*WORK TO BE COMPLETED*. Below are some records; state how many of their lines contain the word "binding", and add nothing.

*Dataset records*.
=== Begin Enclosure ===
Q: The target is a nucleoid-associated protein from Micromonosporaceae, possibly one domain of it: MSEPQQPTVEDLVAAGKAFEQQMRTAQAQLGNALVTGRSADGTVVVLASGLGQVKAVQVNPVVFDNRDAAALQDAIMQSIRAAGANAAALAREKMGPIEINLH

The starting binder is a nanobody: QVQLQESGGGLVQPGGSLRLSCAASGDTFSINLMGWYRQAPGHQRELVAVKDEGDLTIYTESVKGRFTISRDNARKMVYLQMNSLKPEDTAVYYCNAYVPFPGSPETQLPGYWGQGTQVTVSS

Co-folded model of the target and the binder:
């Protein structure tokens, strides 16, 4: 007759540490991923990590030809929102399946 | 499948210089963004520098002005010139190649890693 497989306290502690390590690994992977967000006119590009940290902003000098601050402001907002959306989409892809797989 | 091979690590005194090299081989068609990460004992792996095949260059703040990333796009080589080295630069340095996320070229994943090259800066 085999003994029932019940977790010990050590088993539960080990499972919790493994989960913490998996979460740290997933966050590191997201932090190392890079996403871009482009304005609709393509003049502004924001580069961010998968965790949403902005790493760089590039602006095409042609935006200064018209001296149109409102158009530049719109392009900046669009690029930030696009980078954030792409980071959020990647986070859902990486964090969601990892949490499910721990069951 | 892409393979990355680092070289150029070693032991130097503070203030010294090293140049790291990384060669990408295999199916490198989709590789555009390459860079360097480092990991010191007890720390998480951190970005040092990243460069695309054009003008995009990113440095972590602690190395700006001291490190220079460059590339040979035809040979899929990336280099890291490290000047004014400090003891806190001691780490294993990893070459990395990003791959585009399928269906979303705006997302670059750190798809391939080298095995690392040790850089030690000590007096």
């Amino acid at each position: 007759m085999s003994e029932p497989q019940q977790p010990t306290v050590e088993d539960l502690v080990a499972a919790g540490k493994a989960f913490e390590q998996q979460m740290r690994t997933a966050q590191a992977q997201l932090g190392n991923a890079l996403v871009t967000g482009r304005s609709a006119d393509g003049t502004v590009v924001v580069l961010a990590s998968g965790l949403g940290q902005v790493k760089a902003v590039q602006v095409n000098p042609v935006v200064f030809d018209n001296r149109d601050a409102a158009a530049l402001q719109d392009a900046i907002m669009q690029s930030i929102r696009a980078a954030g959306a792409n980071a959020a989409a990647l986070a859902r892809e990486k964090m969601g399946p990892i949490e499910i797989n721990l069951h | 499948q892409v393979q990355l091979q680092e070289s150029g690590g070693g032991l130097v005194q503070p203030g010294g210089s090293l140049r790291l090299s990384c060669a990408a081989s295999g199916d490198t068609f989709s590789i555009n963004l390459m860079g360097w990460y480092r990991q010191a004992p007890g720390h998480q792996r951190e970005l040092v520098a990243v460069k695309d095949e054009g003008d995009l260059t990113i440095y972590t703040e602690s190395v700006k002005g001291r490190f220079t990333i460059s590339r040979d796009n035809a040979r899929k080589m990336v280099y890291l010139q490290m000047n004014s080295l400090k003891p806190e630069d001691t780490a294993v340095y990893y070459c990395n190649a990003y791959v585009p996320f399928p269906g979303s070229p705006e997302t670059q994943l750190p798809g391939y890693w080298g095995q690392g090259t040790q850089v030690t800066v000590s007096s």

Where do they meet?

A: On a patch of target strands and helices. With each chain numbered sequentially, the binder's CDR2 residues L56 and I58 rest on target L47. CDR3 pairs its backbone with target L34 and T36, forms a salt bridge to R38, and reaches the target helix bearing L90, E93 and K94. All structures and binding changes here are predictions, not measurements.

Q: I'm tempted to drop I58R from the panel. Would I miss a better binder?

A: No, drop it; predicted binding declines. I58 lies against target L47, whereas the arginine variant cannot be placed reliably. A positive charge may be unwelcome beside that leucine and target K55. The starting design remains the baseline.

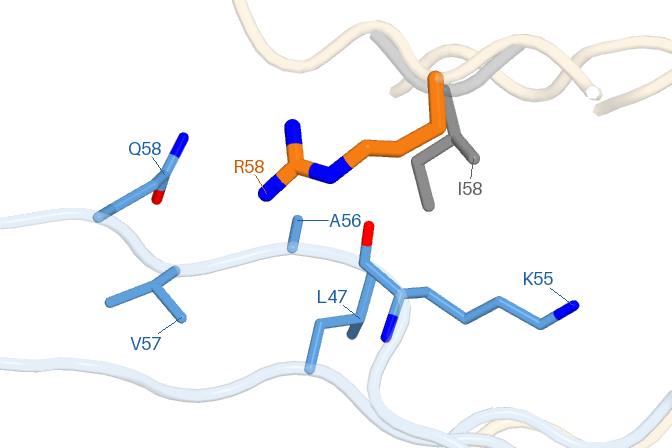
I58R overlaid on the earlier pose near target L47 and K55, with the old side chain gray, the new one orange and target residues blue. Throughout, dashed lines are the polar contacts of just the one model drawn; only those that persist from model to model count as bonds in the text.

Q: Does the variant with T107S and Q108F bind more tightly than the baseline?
=== End Enclosure ===
*RESPONSE*. 2